Awful jokes

#23
Bloke takes his wife to the doctor.
The doctor asks, "Why is she covered in bruises?"
"She's going through the change."
The doc gasped, "But you don't get bruises like that when going through the change!"
The bloke replied, "You do when it's my change your going through!"
 

SaladDodger

Lantern Swinger
#24
I was in a pub telling the old joke "What do you do if an epileptic has a fit in the bath ? ........ chuck in your washing!' when this bloke tapped me on the shoulder and said "That's not funny, my brother was epileptic and he died in the bath !
I quickly tried to sound sincere and asked "How did he die, did he drown ?", he said 'No, he choked on a fuc*ing sock !'
 

SaladDodger

Lantern Swinger
#25
My favourite text message......

"I was in Tesco earlier and thought I saw your name on a loaf of bread !"

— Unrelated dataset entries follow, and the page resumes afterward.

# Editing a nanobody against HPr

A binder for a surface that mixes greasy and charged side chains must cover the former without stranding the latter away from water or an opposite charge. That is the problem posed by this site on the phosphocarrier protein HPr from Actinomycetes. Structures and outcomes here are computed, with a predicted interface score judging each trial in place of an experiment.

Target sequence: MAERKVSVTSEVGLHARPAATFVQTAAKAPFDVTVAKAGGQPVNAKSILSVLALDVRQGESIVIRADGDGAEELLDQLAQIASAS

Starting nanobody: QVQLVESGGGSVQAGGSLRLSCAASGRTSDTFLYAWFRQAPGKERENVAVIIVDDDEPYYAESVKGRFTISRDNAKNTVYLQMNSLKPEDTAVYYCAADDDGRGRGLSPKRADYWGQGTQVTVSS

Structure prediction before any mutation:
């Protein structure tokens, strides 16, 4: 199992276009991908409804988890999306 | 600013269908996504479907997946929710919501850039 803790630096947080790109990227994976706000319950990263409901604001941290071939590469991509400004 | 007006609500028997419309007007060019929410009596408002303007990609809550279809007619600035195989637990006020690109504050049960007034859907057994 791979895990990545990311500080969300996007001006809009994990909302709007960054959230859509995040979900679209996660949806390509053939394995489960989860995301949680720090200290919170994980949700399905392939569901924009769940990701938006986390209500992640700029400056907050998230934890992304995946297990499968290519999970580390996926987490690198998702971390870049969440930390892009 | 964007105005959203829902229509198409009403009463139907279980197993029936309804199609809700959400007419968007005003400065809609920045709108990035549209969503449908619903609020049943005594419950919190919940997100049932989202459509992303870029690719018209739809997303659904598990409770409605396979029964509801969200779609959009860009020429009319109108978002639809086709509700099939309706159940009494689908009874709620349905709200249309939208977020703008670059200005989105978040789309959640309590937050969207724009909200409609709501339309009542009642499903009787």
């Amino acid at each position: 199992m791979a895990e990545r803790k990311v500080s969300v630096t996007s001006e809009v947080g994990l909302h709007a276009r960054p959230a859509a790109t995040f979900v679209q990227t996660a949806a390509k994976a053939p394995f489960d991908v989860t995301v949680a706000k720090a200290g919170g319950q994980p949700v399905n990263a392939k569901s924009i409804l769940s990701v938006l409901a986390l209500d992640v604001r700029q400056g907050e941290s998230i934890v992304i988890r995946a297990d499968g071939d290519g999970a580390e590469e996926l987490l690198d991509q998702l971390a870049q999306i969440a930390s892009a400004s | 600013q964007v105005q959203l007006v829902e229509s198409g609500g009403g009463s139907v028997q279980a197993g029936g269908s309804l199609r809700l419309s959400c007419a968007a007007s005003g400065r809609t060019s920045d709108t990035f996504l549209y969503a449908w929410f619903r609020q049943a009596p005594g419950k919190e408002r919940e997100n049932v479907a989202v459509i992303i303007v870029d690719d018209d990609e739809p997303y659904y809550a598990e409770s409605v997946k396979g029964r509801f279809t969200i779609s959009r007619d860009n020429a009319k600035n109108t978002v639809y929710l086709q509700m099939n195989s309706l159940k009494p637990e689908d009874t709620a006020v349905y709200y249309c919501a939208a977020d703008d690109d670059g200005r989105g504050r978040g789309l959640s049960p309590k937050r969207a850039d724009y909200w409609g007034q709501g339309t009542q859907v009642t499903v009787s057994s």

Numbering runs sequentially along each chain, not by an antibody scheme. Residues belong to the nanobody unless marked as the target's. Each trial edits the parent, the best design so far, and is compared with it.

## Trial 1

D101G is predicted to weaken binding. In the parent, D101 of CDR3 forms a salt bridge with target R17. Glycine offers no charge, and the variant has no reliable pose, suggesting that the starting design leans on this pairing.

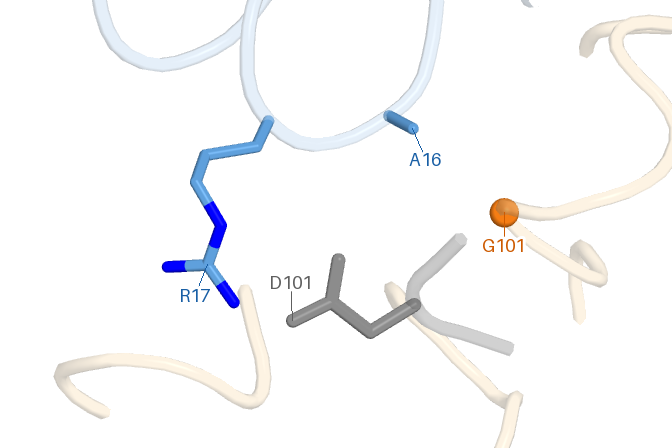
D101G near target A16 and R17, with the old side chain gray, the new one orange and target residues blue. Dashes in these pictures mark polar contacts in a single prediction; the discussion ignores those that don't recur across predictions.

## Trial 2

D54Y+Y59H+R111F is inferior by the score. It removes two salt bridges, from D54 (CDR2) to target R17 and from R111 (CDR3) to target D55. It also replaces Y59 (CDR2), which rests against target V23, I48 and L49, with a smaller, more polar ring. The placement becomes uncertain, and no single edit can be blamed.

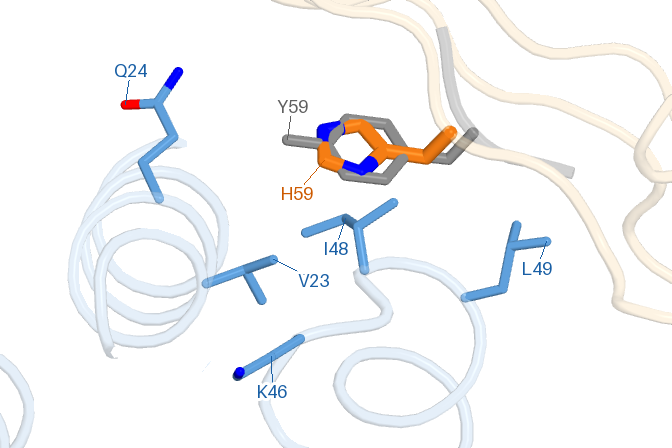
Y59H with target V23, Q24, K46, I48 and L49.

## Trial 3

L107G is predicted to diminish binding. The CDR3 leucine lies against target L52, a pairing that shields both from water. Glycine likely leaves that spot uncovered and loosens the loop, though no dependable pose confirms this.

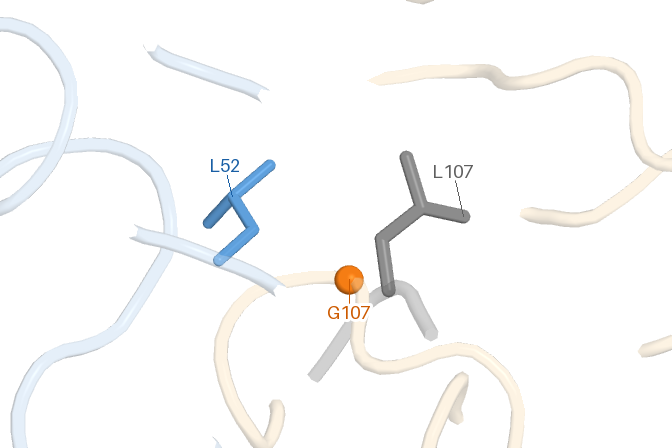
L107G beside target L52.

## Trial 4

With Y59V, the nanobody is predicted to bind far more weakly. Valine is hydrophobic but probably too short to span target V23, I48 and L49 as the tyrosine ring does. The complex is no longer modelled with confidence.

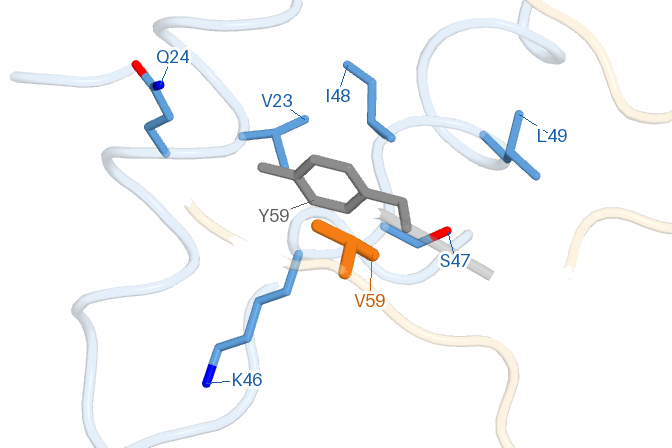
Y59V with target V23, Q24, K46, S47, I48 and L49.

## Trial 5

"Until I looked closer and realised it said THICK CUT !"
 

Dusty70

Lantern Swinger
#28
Two blondes walk into a building,
You'd have thought one of them would have seen it........................................

bloke walks along a beach, finds a bottle, opens it and genie appears
Cheers mate says he, I have been in there a thousand years, any wish is yours now
bloke thinks, I would like a dick that touches the ground
His legs drop off................................

I'll get my coat
 
#29
I keep thinking about the Oscar Pistorius situation, and can't help but think that if he blackened her up with a bit of shoe polish he probably would have gotten away with it.

Sorry if that was in poor taste...I understand he wouldn't have shoe polish.
 
#30
I new that I would become a submariner even when I was at school, because I always
avoided going to maths lessons and I never did any mathematical homework.

Yup. I was a sumdodger.
 
#32
Did you know that when Saddam Hussein was hanged for crimes against
humanity, the witnesses to his execution threw Dominos pizzas at him
just as he fell through the hatch?
Apparently it was an extra topping.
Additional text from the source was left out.